His body's recovery kicked hard. He clawed back a sliver of command and tried to trigger Sandevistan.
Two combat specialists came in behind him and killed the attempt. Twin shotgun barrels were already parked against his hands. Close-range blasts hit with ugly kinetic weight. Both hands went dead metal.
Everything he prized stopped working in seconds.
Sandevistan finally spun up, but all it did was speed the helpless writhing. He dragged his head up and saw the suit from the Afterlife standing over him.
"You slipped something in that shard." Barom's voice jittered at high speed. "I'll kill you for it."
The ambush virus had ridden the shard at insertion. It burned his systems, stole his window to counter, and left him half-locked before he could even move.
"Target experimental subject secured. Requesting evac," the suit said into his comm, ignoring him.
The two heavies hauled Barom up by the shoulders. A hover AV settled to the curb. The red Arasaka sigil stared down at him from the fuselage, bright and certain.
"You're Arasaka. Why me?"
He could not connect the dots; he had never worked with Arasaka. The answer sat elsewhere. His ripperdoc had already sold everything: the injection, the parts list, the weapons map. Arasaka had one vial of the serum's base compound without knowing where it came from. Until they found the source, scarcity ruled. A living subject who had taken it was too valuable to pass.
Barom, the only known injected subject, was inevitable.
They strapped him into the AV and lifted. Afterlife's floor stared up, full of mercs who had watched the snatch and had nothing to say while Arasaka hovered six meters away.

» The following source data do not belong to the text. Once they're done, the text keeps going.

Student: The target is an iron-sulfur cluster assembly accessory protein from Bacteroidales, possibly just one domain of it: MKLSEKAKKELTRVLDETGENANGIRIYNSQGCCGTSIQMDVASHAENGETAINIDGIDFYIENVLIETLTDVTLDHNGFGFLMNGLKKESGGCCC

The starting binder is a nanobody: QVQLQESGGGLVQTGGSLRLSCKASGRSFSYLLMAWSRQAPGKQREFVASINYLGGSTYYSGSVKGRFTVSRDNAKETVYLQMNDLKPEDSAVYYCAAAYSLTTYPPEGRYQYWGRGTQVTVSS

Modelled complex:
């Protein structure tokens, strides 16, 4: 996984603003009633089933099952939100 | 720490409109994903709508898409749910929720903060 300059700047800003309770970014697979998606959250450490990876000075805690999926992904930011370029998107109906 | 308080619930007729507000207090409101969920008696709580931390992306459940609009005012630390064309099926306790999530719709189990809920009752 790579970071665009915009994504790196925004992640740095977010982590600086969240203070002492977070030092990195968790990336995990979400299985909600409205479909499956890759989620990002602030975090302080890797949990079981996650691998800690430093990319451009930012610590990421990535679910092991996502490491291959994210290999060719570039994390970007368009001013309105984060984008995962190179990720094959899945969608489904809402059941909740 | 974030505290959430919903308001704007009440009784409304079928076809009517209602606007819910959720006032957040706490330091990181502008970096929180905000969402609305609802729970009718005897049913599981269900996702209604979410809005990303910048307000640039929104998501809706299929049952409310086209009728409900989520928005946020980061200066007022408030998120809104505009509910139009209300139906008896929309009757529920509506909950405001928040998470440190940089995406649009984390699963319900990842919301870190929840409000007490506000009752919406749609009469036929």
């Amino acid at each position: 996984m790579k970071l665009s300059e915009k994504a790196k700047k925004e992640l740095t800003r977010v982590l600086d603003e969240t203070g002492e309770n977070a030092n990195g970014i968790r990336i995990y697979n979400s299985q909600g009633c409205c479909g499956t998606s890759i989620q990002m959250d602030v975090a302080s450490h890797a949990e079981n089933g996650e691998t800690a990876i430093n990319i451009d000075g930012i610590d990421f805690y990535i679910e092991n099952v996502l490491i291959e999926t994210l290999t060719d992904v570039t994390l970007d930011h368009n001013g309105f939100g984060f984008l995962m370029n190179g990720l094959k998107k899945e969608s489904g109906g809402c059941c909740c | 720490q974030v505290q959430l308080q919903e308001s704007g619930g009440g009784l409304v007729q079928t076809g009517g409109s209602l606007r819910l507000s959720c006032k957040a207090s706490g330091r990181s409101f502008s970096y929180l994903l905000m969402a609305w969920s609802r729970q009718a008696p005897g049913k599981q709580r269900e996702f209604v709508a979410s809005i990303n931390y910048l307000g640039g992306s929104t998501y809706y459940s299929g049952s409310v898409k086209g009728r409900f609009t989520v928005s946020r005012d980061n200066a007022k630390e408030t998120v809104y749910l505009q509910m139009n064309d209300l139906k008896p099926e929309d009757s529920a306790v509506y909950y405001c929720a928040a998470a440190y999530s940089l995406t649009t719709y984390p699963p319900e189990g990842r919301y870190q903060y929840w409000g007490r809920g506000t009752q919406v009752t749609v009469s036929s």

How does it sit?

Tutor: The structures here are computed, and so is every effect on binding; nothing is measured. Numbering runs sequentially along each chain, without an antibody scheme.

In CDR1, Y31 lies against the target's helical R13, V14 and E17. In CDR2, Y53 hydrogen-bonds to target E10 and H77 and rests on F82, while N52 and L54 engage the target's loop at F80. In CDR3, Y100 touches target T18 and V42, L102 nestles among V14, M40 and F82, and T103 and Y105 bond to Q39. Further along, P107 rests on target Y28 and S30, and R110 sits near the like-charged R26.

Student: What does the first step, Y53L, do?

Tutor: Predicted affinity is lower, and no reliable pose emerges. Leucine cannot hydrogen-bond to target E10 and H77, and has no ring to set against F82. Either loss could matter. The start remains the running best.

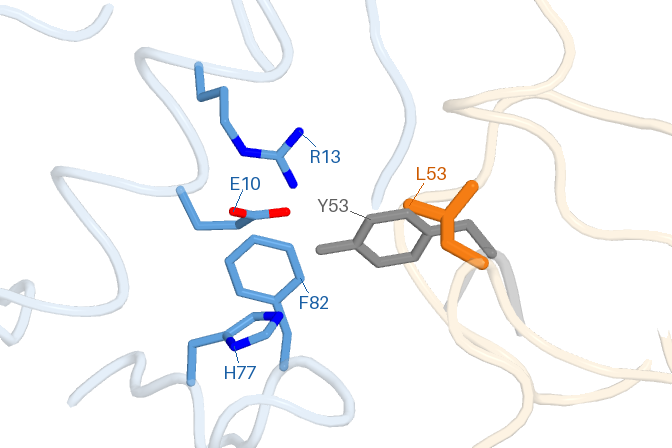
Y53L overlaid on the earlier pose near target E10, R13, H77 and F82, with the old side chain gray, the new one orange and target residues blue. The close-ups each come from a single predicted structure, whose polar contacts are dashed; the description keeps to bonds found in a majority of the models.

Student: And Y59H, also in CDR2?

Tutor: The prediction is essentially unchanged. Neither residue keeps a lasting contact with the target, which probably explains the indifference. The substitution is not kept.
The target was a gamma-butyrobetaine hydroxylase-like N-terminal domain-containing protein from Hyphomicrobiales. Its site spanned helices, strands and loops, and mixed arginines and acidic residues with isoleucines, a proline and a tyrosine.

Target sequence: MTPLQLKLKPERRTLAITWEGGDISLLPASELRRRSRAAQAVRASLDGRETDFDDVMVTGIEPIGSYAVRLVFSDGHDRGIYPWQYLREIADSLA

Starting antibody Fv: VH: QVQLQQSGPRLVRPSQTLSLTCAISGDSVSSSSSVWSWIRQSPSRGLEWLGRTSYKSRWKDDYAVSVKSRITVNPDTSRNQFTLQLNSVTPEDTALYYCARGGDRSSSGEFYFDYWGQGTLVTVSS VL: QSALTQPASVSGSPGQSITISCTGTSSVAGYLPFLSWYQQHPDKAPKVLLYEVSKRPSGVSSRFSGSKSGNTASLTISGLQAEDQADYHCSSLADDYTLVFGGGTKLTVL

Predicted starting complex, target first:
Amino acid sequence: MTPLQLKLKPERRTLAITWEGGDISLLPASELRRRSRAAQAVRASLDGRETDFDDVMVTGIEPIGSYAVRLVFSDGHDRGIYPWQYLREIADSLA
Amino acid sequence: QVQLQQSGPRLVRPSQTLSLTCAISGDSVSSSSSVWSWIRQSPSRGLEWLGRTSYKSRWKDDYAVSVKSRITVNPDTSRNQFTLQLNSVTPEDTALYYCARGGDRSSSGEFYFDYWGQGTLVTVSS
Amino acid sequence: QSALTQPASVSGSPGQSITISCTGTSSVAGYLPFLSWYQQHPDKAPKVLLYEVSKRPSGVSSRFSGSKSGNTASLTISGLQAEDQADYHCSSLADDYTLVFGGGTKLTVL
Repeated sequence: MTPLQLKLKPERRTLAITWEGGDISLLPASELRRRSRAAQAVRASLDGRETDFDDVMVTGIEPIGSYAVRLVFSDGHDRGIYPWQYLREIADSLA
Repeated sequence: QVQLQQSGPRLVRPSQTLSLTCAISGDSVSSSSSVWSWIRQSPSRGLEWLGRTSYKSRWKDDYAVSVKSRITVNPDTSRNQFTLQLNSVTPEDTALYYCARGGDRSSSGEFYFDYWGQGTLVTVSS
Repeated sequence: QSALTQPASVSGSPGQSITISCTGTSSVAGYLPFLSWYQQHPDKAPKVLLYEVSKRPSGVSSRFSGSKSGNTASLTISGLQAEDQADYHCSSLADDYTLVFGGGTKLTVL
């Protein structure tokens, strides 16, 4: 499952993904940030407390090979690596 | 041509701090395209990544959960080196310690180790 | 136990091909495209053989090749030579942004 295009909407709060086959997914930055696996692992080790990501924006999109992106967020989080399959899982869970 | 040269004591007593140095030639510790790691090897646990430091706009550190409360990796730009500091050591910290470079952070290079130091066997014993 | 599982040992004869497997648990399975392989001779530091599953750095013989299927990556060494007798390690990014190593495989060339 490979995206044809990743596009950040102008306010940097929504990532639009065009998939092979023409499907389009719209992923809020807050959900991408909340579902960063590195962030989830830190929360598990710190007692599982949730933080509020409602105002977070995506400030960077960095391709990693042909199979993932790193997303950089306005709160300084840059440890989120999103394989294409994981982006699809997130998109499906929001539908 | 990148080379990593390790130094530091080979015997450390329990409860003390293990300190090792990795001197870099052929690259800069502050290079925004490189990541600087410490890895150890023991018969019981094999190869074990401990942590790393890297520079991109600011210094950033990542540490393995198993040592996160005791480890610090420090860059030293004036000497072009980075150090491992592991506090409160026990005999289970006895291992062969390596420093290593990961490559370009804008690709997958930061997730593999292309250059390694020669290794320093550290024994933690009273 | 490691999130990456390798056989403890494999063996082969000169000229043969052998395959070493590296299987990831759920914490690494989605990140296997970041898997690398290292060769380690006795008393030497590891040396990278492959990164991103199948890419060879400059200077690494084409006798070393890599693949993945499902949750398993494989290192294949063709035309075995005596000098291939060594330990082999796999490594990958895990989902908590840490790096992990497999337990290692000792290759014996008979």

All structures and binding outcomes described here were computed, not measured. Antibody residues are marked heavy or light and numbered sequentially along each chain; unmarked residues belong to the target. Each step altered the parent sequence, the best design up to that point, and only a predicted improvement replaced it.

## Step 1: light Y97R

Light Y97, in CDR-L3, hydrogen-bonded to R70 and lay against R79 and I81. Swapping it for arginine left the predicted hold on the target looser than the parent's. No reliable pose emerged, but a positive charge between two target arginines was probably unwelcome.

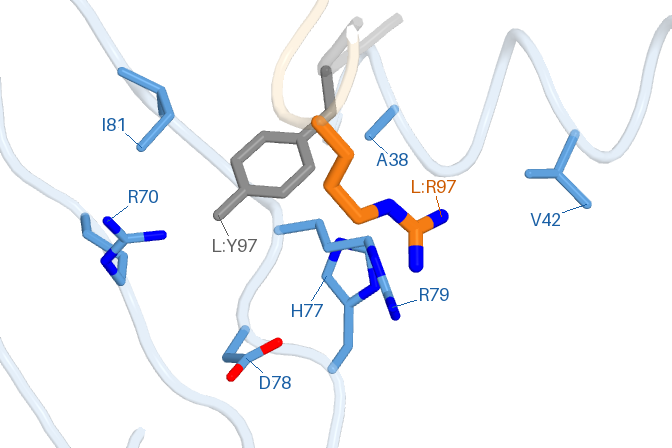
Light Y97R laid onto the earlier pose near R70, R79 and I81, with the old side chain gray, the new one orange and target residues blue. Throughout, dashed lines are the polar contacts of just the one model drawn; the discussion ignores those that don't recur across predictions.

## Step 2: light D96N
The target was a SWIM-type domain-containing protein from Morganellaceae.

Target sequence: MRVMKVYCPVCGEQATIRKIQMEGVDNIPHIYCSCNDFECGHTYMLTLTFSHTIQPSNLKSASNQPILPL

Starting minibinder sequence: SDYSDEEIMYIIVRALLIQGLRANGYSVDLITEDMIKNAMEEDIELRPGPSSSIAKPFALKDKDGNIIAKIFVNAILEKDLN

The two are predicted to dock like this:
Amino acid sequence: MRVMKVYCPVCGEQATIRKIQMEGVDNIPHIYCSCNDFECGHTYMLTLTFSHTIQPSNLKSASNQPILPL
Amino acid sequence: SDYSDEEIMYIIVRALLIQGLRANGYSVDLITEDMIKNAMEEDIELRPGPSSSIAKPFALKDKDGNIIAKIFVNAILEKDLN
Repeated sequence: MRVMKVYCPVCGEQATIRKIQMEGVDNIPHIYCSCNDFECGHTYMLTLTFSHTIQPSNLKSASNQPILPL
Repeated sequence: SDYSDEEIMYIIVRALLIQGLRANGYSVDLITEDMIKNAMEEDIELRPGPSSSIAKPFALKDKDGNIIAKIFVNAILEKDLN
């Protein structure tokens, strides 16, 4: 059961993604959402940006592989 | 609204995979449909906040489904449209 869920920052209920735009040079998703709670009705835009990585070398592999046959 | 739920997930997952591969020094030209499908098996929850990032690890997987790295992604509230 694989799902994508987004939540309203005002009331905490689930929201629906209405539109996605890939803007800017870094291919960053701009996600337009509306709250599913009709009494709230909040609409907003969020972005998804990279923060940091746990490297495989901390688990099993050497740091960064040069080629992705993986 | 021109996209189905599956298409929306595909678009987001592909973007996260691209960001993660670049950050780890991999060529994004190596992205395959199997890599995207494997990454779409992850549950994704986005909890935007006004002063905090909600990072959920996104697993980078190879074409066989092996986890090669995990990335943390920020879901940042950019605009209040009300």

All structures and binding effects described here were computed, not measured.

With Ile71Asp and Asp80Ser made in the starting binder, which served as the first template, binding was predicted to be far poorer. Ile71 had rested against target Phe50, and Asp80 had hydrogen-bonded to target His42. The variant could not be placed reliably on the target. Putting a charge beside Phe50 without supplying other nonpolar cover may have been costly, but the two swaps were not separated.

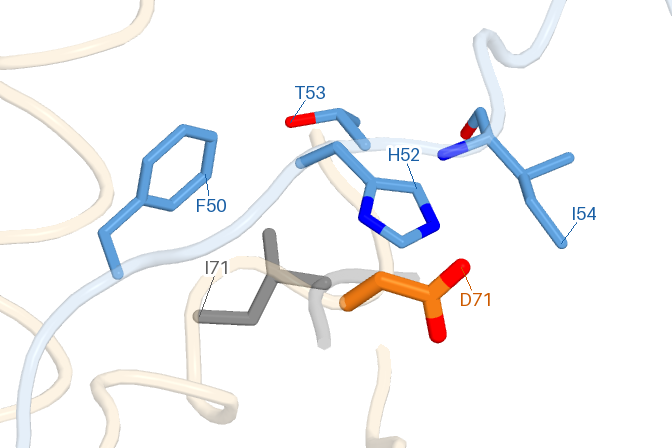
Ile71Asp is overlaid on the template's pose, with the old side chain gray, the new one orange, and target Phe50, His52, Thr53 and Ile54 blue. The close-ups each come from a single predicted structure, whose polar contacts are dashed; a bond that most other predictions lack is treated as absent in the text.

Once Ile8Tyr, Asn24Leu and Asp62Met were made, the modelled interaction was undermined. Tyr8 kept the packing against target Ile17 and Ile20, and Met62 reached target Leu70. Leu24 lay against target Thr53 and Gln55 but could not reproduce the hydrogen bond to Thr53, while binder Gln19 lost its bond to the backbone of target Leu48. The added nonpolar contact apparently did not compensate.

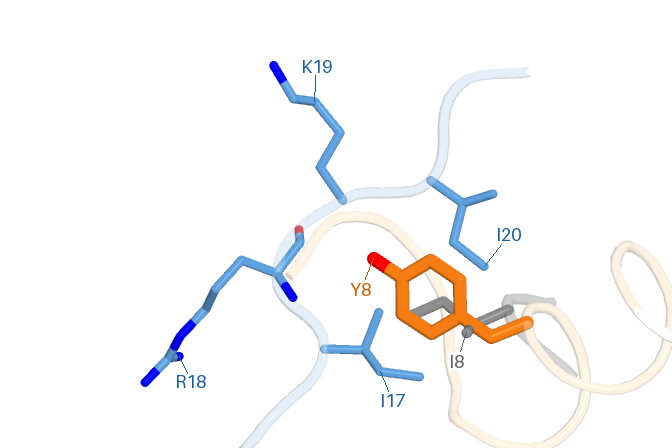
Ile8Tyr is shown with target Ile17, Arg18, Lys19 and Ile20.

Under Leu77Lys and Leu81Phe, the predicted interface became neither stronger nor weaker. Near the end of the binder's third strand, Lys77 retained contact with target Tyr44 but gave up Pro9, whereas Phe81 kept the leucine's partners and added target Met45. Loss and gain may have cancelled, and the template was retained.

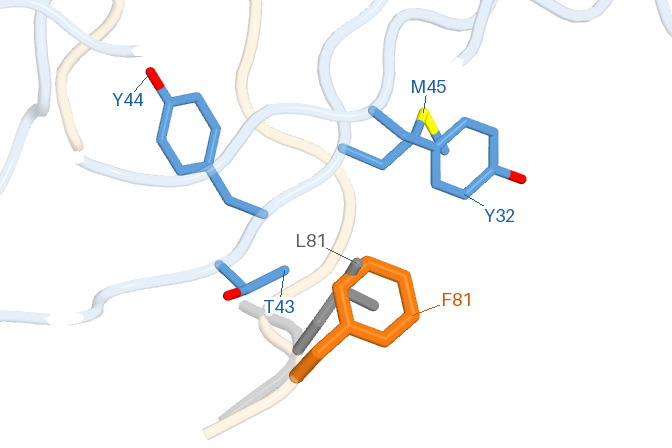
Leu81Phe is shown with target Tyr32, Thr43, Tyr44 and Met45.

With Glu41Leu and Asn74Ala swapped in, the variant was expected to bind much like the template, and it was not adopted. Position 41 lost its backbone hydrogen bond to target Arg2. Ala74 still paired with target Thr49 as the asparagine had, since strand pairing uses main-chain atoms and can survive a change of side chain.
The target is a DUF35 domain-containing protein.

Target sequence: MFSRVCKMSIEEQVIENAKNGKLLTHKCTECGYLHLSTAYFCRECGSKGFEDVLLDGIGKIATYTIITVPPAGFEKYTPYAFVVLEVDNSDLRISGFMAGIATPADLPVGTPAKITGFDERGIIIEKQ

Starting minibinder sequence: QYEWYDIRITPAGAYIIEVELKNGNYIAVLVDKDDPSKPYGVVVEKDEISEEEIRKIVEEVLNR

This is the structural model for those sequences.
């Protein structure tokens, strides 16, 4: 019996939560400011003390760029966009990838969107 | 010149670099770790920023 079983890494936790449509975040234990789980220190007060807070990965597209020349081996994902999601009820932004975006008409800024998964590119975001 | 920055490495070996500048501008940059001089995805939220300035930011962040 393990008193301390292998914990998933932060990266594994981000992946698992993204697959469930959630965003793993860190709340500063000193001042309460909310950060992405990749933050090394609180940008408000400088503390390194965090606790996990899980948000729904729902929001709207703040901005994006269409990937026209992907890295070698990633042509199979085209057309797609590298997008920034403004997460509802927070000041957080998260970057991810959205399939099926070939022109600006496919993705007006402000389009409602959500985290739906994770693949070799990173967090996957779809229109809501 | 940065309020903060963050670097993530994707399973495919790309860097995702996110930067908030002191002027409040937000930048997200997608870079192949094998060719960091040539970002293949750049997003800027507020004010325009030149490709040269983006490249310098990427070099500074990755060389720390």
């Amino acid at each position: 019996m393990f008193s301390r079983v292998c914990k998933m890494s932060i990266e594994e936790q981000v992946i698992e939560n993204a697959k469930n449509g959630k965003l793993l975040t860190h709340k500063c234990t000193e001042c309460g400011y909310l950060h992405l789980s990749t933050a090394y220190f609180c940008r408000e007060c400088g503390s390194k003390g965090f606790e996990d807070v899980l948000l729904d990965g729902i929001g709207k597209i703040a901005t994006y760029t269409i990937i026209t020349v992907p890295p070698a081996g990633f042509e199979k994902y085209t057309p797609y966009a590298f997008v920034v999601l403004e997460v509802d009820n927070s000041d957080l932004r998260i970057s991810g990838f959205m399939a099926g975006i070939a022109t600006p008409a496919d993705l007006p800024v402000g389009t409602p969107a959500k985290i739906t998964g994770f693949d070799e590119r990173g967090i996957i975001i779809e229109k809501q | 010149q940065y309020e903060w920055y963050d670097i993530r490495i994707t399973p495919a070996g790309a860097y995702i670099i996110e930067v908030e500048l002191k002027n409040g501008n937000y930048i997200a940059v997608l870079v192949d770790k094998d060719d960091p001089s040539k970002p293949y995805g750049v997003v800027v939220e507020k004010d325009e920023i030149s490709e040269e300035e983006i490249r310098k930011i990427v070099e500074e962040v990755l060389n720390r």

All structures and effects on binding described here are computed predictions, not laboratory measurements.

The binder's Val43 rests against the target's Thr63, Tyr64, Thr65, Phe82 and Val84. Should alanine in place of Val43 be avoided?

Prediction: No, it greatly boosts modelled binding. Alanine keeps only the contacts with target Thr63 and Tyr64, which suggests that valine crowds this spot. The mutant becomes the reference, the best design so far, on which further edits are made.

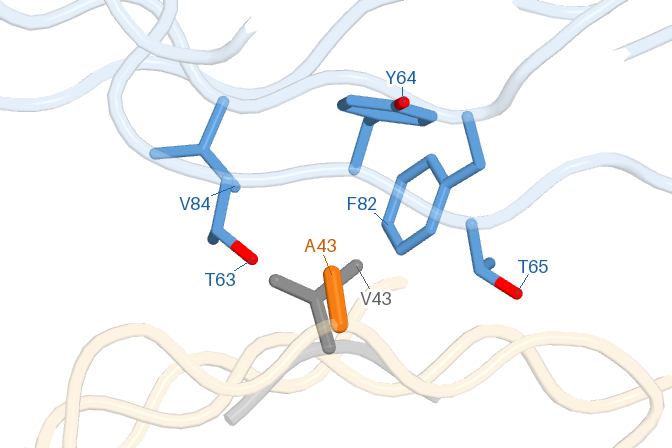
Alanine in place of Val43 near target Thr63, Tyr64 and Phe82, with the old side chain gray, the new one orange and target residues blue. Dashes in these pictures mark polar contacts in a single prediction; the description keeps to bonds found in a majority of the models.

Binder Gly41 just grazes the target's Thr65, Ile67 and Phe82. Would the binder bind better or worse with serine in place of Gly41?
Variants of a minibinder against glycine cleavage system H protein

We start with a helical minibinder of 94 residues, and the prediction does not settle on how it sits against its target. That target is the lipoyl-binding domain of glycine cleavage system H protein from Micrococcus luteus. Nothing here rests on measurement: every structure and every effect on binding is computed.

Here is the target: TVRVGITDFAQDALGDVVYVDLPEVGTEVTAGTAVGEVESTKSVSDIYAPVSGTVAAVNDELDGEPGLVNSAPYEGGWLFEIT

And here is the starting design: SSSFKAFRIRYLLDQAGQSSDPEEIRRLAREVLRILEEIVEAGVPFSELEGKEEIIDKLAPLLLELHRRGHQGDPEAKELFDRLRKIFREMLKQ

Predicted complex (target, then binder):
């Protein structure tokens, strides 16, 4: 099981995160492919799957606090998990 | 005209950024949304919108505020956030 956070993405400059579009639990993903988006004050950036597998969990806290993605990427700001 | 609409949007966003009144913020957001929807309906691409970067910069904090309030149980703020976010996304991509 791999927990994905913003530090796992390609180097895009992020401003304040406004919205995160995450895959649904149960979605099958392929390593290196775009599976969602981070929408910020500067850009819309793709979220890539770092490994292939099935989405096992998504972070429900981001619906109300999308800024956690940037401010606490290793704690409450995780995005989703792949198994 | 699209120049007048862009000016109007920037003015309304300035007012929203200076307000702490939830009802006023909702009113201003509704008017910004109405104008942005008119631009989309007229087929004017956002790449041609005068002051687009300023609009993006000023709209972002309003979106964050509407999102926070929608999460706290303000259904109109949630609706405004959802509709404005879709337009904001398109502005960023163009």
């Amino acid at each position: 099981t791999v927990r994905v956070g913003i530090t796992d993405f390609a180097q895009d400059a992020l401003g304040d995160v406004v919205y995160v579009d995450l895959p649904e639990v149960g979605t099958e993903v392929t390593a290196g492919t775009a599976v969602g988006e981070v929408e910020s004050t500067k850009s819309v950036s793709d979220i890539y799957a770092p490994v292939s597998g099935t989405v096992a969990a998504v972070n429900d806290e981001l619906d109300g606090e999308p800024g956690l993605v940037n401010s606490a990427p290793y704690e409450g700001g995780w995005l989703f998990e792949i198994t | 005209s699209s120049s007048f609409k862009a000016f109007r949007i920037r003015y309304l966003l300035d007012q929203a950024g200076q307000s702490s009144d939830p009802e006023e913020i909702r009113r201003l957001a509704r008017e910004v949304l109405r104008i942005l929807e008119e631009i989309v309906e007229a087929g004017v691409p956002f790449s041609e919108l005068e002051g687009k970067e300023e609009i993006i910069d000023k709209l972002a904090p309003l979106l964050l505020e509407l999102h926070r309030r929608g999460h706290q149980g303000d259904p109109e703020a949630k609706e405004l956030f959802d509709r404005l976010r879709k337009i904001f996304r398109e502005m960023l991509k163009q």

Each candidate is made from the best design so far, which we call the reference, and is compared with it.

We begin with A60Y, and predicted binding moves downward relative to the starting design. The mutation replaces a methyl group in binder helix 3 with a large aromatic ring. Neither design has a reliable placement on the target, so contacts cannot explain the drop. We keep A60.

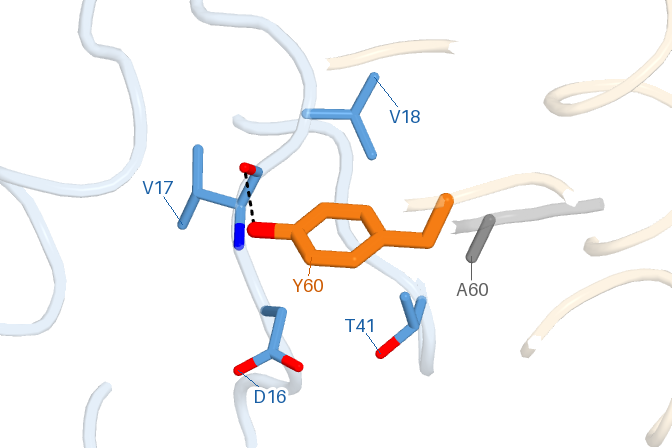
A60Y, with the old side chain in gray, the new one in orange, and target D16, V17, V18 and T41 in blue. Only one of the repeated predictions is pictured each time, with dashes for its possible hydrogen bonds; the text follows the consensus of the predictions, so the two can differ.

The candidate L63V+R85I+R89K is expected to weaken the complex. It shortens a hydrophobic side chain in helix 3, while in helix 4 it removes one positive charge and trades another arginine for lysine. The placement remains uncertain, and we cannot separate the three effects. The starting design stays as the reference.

"Arasaka gets bolder by the day," someone spat when the AV finally banked away. "They really came into the Afterlife to grab a guy. Think we're soft?"
That same man would not have raised his voice if the team had stayed. It sounded sad because it was true.
"What did he do to rate that kind of pull?"
Maine's crew stepped out in time to catch the last of it.
"Maybe his last job crossed Arasaka," someone said.
"Who knows?"
It was entertaining as long as it was not their problem. They broke up and headed out.
…
Rebecca weighed her options. She had not pinged Rocky in two days. She knew he was on a contract, so she had not called. He had not called either. Hard to tell when he would be free.
Sending an email was not her style. It was late, and she had time. If he had finished, the clinic would be open. She decided to swing by and check.
…
In the clinic, Rocky was building a batch of serum.
"L, the ICE scaffold for your data fortress is in. It still needs polish," Lucy said over the line.
"Good work. Thanks, Lucy."
She was wiring the small server stack in her apartment, turning his idea into a footprint on the net. If you want a company, you need a data fortress. They were not there yet, but a minimal box would help him move.
The clinic buzzed with a visitor request.
"Lucy, someone's at the door. I'll call you back."
"Okay."
The run did not demand his hands every second; he could still take walk-ins. He cut the call, pulled the front cam, and frowned.
A man in a suit waited at the door—unfamiliar face. Agency posture, he did not bother hiding.
Trouble had found him, faster than he liked.
He had known this day would come the minute he put Advanced Soldier Serum into the market. Stimulants were one thing. A drug that raised physical capacity, sped reactions, and deepened chrome tolerance was another. The corps would come.
He could not hide. He could only wish for more time to stack leverage.
He steadied his breathing, walked over, and opened the clinic door.